Jeff Reed, outgoing chair of the board of directors at the AEM (Association of Equipment Manufacturers), looks back at 2020, forward to the challenges of 2021 and offers some advice for incoming AEM board chair, Steve Berglund
Looking back over the course of your year as Chair, what do you feel AEM’s greatest accomplishment was in serving our members?
Reed: It’s definitely the successful efforts of AEM’s Washington, DC office to have manufacturing designated as an essential service. This was critical to the survivability of a lot of our members, and an example of how the Association came through in what was a truly make-or-break situation. Because of the contacts the Washington, DC office put together over the years, we were able to have the right conversations with the right people.

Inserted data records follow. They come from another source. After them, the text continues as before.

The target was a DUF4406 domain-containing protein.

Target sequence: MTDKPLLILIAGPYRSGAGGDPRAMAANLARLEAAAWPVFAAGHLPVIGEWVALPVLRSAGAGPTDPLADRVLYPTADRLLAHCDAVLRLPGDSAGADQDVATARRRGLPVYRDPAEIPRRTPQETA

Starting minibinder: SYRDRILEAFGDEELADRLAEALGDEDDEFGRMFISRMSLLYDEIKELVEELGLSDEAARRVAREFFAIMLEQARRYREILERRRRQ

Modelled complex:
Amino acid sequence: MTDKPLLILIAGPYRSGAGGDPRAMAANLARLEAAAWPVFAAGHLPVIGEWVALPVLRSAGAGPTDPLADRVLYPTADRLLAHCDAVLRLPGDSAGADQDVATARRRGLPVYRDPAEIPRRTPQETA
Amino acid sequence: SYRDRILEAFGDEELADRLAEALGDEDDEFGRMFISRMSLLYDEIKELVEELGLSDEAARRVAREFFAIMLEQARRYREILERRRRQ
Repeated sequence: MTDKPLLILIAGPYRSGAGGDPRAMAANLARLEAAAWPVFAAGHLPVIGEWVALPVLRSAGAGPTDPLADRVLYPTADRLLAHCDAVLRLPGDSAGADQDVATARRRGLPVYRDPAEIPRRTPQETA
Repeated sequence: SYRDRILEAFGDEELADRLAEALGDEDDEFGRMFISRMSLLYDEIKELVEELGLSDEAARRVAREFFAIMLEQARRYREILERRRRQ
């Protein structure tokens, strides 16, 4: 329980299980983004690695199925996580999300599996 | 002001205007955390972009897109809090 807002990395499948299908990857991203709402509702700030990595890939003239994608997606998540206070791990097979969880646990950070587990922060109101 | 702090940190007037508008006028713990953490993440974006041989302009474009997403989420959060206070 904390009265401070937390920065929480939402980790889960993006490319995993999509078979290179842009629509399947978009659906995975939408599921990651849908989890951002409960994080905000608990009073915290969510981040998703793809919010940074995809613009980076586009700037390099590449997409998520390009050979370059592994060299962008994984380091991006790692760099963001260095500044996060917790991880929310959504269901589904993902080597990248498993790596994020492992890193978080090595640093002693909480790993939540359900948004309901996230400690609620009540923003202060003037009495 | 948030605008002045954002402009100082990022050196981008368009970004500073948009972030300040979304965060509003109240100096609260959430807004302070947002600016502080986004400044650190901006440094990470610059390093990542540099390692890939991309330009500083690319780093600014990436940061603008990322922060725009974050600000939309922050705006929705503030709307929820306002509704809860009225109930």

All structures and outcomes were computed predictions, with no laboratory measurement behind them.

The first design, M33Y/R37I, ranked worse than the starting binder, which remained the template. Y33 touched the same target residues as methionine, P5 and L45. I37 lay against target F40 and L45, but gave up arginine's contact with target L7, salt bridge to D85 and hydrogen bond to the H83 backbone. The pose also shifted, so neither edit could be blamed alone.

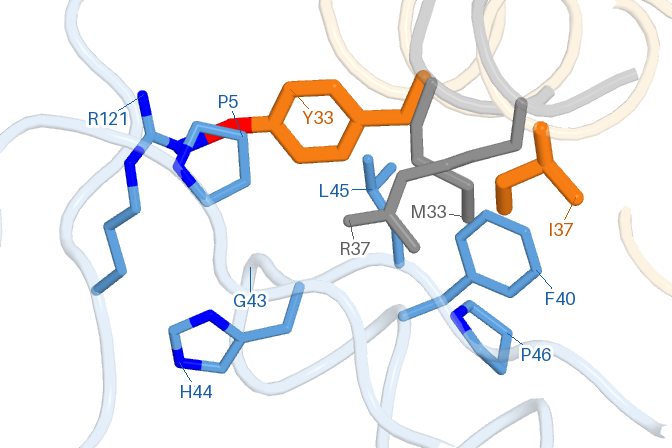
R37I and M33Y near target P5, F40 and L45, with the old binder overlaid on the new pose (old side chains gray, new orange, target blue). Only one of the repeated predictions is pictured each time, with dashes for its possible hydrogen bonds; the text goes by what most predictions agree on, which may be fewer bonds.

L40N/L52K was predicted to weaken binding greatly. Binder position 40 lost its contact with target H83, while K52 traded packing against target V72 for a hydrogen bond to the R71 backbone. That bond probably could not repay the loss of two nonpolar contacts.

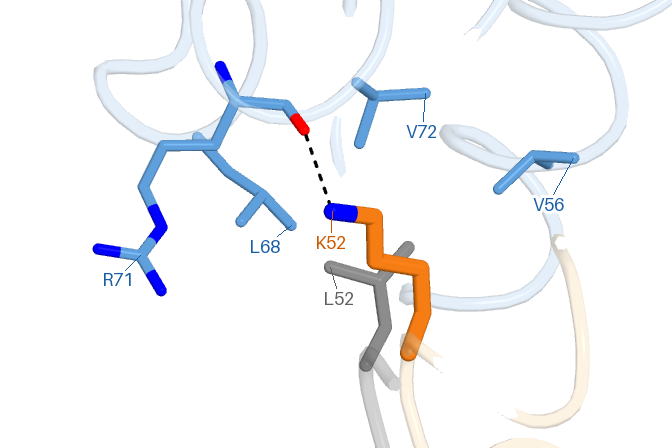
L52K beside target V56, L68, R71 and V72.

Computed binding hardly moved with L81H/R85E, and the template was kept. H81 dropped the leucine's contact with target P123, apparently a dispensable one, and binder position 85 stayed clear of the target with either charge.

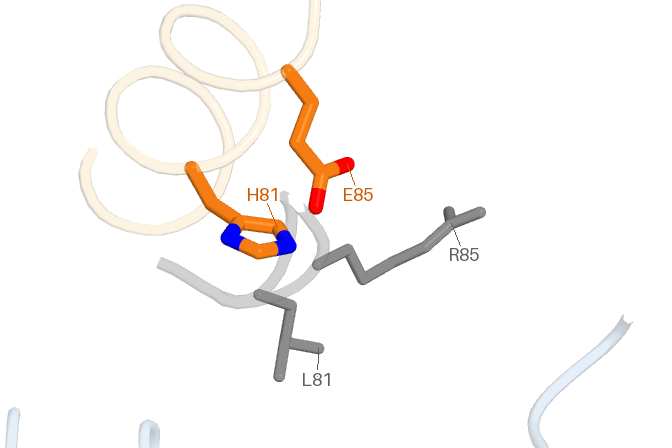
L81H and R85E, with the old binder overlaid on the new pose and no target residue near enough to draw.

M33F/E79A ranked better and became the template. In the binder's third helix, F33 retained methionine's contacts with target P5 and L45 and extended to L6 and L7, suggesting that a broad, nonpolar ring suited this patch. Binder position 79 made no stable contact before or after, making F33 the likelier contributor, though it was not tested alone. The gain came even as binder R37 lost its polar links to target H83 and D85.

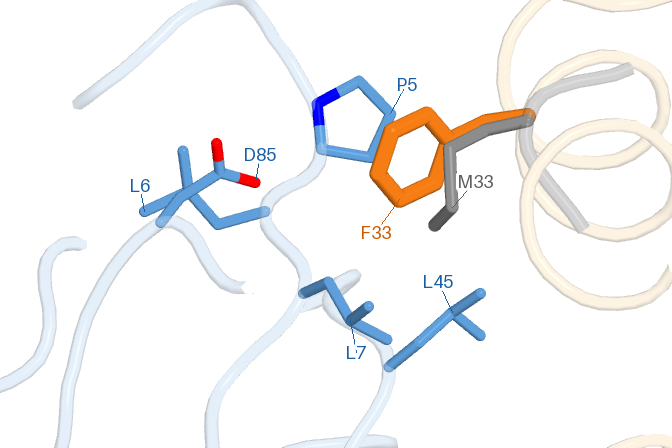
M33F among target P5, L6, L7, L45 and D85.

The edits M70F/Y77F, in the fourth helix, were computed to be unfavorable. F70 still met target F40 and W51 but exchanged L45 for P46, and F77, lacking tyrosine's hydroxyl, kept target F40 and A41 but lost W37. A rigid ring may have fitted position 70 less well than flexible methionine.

And then you have to look at CONEXPO-CON/AGG 2020. If that show would have happened one week later, it would have been impossible to pull off. A lot of our international customers were not able to attend, but we made it through the show and provided exceptional value to both exhibitors and attendees.
Ultimately, 2020 did not turn out to be the year I expected it to be. There were so many things we thought we’d be able to do, but the COVID-19 pandemic just didn’t allow for it. But we still accomplished so much, and a couple of notable examples come to mind:
- AEM secured additional funding to the Small Business Administration’s (SBA) Paycheck Protection Program (PPP) and information to our membership, as that became a critical lifeline for so many of our smaller members.
- AEM provided up-to-date and timely information on COVID-19, where our Association went into tactical mode to meet the needs of our industry. So much of the information AEM gave out in the earliest days of the pandemic kept our members “ahead of the curve” and informed them on what they needed to know – and a lot of it couldn’t be found anywhere else.
- Finally, we delivered an exceptional virtual Annual Conference. We all missed getting together in person but both the presentations and content were first class and did our Association proud.
What factors, in your opinion, helped contribute to AEM’s ability to achieve these accomplishments and address these challenges?
Reed: It wasn’t easy, but the Association quickly pivoted in response to what was happening around us this year. AEM has such incredibly talented people working on behalf of our members, along with volunteers who commit their time into the Association. When you put all of it together, it’s amazing to see what we accomplished.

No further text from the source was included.